International Humanist and Ethical Union
46th Session of the UN Human Rights Council (22 February – 19 March 2021)
Item 6: UPR on the Maldives
Speaker: Elizabeth O’Casey
The Maldives should, [I quote] “Remove legal provisions that restrict the right to freedom of religion or belief, guarantee the right to manifest one’s religion or belief, and combat discrimination and intolerance against persons belonging to religious minorities.”
This was a recommendation made during the review (A/HRC/46/10, recommendation 133.164).
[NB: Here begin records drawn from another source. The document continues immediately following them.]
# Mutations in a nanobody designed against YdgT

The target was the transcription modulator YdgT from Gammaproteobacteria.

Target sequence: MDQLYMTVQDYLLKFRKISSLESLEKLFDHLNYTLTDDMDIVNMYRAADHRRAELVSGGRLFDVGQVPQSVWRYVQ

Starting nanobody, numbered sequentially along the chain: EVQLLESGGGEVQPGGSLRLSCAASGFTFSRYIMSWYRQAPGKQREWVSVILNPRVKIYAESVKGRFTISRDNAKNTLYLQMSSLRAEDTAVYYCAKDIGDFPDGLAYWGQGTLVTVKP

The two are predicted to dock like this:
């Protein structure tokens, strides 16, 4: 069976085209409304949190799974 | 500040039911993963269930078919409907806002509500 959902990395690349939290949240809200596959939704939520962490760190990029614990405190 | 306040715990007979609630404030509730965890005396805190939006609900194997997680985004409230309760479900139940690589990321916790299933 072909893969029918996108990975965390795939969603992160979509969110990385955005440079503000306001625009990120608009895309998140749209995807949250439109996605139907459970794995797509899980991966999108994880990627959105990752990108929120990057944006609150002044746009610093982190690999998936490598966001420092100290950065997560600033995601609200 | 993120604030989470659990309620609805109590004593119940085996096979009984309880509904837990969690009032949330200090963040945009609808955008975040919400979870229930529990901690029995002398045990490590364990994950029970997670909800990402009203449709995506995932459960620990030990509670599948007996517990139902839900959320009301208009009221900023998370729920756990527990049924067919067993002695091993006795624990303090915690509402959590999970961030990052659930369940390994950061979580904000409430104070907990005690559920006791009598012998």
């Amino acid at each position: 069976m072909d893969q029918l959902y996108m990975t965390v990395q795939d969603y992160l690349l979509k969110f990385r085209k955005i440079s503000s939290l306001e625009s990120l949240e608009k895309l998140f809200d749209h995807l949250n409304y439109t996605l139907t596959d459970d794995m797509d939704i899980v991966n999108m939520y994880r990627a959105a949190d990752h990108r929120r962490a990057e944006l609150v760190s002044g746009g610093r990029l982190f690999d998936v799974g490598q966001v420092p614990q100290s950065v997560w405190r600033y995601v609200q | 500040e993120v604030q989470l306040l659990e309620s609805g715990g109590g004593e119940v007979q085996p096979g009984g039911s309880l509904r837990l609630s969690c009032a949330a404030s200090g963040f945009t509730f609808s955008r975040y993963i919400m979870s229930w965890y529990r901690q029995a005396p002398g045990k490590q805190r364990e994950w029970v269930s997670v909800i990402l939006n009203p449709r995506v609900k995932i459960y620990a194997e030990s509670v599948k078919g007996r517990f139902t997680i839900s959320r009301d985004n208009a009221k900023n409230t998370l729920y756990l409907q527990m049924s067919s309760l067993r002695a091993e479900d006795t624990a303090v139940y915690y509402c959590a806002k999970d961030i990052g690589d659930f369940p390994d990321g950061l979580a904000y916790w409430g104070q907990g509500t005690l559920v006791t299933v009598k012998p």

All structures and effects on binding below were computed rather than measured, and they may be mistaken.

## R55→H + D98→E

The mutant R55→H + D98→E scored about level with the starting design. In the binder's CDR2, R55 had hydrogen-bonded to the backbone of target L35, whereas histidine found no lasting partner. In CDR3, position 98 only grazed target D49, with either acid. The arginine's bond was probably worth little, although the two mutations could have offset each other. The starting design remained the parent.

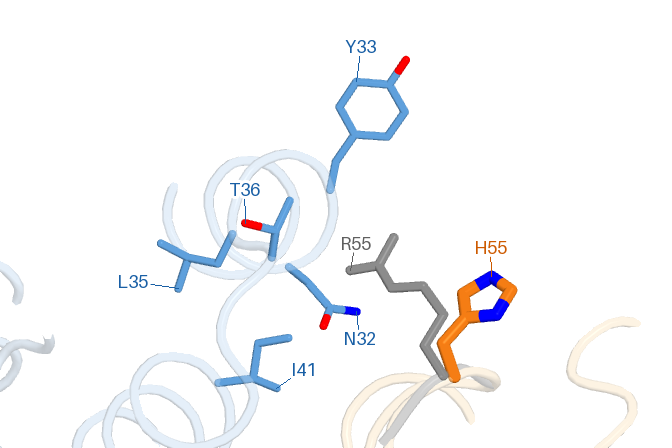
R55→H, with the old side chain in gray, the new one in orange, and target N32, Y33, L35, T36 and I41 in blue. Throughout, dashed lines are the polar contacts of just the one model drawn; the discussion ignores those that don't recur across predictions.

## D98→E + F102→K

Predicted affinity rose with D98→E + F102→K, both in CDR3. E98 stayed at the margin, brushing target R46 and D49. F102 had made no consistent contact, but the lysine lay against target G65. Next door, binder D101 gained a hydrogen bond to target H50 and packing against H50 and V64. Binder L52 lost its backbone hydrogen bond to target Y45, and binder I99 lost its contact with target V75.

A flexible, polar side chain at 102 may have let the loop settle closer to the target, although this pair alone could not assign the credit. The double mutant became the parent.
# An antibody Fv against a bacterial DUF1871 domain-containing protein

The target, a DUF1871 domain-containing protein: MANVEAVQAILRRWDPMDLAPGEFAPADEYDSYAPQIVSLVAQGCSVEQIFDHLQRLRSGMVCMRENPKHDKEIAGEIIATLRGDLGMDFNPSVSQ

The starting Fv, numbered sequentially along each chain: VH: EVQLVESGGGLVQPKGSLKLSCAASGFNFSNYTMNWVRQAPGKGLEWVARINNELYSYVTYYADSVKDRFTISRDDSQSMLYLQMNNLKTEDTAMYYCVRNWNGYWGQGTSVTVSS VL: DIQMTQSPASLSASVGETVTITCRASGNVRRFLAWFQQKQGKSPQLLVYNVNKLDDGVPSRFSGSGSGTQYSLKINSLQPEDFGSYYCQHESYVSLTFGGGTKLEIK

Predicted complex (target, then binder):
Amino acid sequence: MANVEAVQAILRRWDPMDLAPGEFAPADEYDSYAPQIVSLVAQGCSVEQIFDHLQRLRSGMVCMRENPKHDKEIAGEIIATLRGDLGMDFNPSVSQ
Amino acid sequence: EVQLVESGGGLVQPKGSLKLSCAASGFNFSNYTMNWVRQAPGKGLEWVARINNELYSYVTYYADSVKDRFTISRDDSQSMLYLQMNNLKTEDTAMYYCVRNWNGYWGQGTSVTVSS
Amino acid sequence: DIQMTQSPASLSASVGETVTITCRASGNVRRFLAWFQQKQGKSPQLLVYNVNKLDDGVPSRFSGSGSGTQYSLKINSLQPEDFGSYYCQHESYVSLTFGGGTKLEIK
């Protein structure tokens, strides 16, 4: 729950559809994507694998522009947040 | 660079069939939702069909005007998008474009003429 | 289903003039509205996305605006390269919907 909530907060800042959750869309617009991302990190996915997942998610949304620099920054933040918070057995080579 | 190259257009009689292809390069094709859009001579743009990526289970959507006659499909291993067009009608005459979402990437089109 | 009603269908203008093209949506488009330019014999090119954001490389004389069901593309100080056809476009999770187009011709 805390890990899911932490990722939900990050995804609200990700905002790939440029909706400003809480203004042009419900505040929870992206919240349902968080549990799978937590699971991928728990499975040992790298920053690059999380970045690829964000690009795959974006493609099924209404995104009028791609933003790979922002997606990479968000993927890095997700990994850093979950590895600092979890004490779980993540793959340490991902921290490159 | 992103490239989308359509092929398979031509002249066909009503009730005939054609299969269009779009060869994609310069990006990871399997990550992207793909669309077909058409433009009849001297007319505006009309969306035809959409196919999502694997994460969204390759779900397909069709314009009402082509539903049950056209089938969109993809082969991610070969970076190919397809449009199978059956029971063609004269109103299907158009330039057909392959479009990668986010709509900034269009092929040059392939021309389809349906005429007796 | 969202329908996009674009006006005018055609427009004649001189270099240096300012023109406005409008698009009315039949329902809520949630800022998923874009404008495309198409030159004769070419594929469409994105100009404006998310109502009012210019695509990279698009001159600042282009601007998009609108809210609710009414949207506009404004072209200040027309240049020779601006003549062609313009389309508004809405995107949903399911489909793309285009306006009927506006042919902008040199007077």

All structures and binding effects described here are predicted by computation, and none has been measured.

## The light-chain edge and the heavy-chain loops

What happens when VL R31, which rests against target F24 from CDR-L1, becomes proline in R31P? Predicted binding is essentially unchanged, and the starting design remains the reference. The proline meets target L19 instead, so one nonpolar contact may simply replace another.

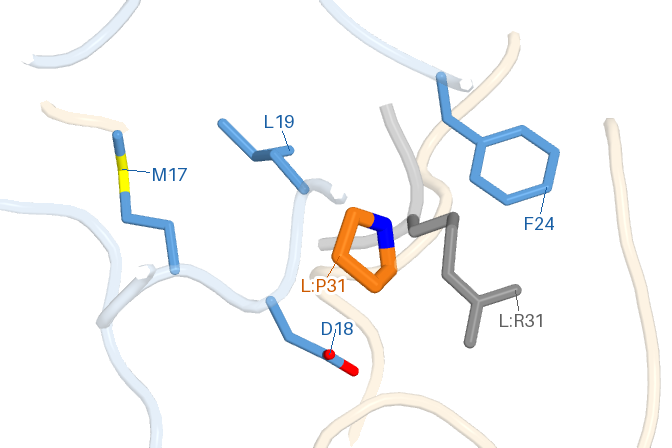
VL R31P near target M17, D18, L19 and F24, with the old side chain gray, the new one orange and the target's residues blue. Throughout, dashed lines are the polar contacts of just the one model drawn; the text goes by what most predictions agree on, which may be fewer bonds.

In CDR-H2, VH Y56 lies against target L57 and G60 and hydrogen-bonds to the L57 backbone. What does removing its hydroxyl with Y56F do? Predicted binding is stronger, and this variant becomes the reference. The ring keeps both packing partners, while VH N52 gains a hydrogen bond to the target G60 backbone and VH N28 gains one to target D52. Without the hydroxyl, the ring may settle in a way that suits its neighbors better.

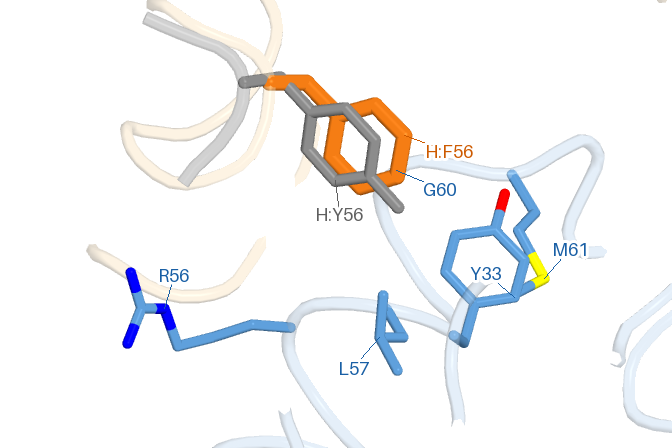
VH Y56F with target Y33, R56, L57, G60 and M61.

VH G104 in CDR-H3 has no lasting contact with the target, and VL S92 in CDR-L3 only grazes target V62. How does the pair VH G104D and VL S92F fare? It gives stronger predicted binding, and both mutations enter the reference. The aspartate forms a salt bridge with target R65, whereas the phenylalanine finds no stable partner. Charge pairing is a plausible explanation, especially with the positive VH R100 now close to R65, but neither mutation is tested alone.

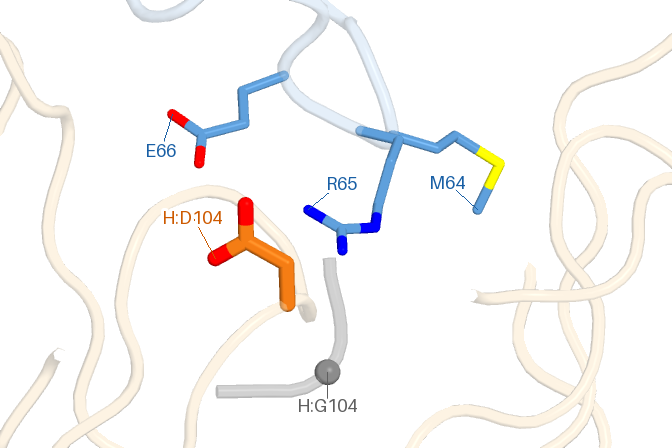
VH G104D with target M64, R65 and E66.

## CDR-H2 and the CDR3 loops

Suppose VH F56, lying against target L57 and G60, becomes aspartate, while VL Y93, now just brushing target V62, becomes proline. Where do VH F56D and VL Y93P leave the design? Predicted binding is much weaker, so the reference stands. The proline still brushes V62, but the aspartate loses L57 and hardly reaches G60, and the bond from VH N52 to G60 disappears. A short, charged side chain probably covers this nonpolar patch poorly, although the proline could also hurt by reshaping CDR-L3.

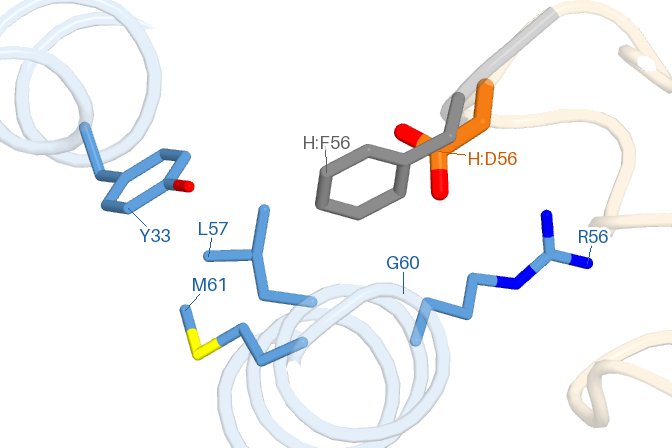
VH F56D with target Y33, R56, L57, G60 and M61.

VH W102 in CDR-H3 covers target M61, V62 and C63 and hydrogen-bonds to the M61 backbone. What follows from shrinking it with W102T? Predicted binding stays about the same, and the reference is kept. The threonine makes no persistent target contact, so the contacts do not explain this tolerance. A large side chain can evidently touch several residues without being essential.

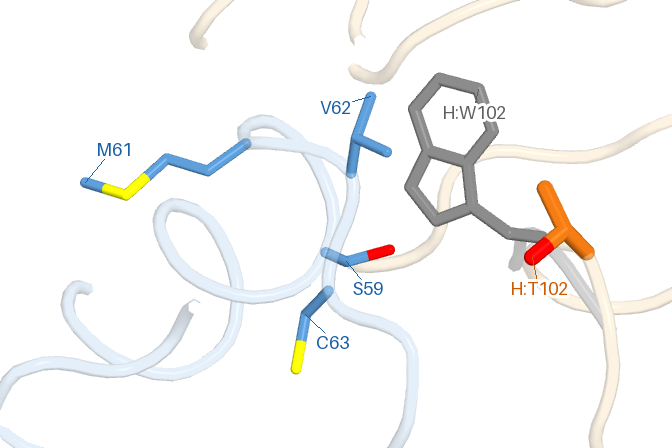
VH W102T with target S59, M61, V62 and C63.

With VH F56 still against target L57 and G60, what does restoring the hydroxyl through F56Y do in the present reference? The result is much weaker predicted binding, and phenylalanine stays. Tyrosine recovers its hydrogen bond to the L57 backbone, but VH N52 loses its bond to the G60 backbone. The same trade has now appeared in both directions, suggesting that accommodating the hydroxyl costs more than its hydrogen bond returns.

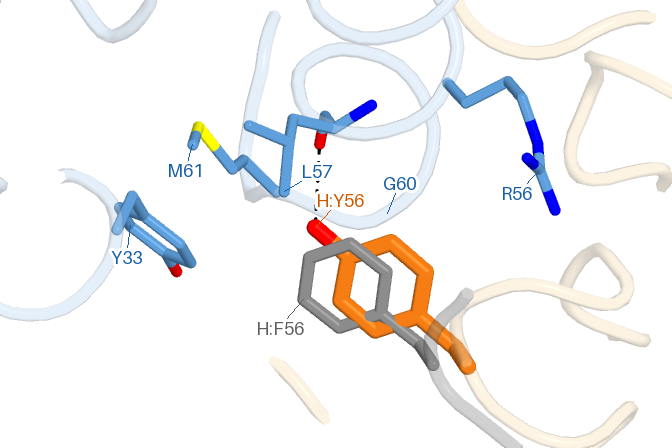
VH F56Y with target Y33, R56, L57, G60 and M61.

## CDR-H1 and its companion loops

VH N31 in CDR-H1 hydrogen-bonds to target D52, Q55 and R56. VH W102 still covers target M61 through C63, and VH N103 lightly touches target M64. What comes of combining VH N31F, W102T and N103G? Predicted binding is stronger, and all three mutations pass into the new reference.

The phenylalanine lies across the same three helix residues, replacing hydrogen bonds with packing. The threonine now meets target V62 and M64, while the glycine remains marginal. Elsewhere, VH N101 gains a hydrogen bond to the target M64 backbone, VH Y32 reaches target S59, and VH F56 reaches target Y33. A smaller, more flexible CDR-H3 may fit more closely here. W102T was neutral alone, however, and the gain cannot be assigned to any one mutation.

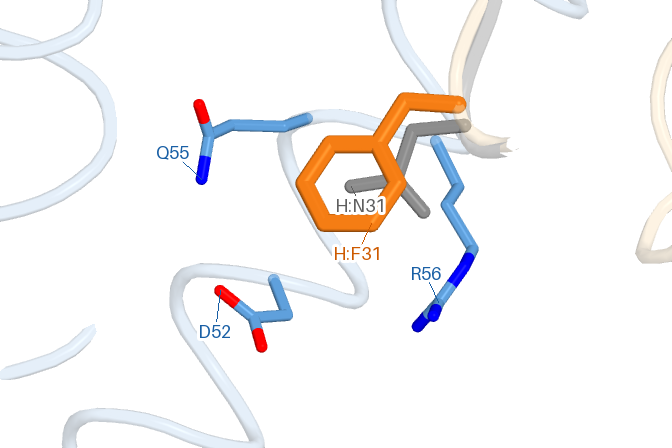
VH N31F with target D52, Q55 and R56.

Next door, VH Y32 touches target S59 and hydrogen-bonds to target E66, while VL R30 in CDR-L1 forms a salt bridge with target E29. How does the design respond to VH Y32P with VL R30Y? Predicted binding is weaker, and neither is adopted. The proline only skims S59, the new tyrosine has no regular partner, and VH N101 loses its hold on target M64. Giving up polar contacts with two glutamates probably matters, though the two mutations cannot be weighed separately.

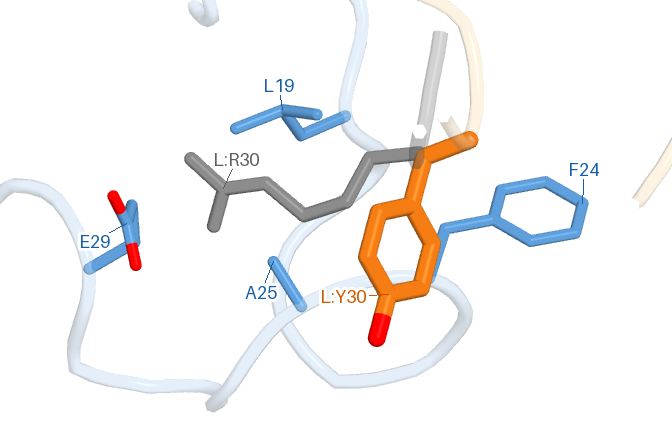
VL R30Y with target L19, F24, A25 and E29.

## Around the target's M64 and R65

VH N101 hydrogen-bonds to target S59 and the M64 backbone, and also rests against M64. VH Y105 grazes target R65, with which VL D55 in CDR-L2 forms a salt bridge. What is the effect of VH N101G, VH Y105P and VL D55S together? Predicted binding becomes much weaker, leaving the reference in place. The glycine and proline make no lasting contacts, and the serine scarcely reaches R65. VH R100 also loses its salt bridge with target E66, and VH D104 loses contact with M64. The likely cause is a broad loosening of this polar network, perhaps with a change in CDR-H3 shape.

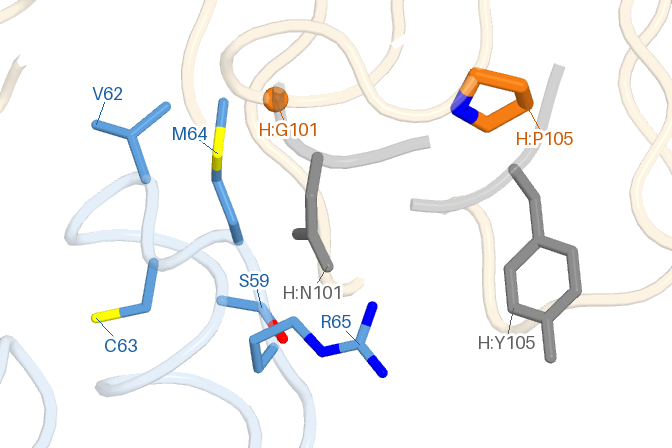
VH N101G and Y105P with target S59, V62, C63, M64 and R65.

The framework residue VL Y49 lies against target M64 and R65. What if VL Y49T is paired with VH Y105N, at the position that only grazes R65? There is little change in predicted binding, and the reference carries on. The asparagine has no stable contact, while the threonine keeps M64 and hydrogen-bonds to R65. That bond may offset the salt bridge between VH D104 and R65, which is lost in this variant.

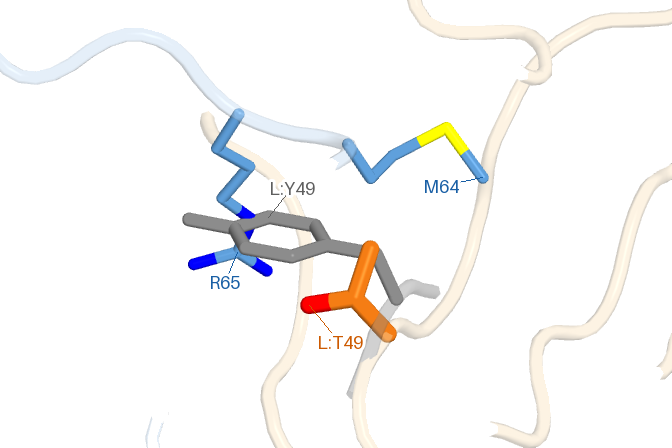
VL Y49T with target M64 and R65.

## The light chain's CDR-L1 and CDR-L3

It is notable in articulating some of the very minimum requirements to realise the basic right to FoRB and non-discrimination.
It was not accepted by the Maldives. ( A/HRC/46/10/Add.1)
Yet, those promoting tolerance and secularism in the country have been facing online and offline violence for the past ten years.
The media often carry names and photos of individuals with allegations of apostasy, atheism, secularism, homosexuality or support for homosexuality.
Gender based violence and homophobia have thrived, largely instigated by religious hardliners using Islam to justify killings and discrimination.
In 2019, after publishing a report on radicalisation, the Maldivian Democracy Network (MDN) was arbitrarily suspended and the authors summoned after a complaint filed by the Islamic Ministry, alleging “blasphemous” content.
Indeed, since the current government assumed power in 2018, six Maldivians have been accused of “blasphemy.” One of those, Mohamed Rusthum Mujuthaba, has been kept in extended pre-trial detention, and according to his family, has suffered torture and solitary confinement. At the time of his arrest Rusthum was the subject of threats from violent groups, and had requested police protection.
Whilst we welcomed the establishment of the Deaths and Disappearances Commission in 2018, we note with regret it has yet to complete any investigations. This includes the forced disappearance of journalist Ahmed Rilwan and the murder of blogger Yameen Rasheed, both cases connected to violent extremism and religious fundamentalism.
The rights to freedom of belief and expression, freedom from violence and discrimination are right held by all Maldivians, whatever their religion or belief. We urge the government, to abolish its blasphemy laws, release all being held on blasphemy charges, drop charges against MDN, and urgently tackle the intolerance and violence fostered by religious extremists in the country.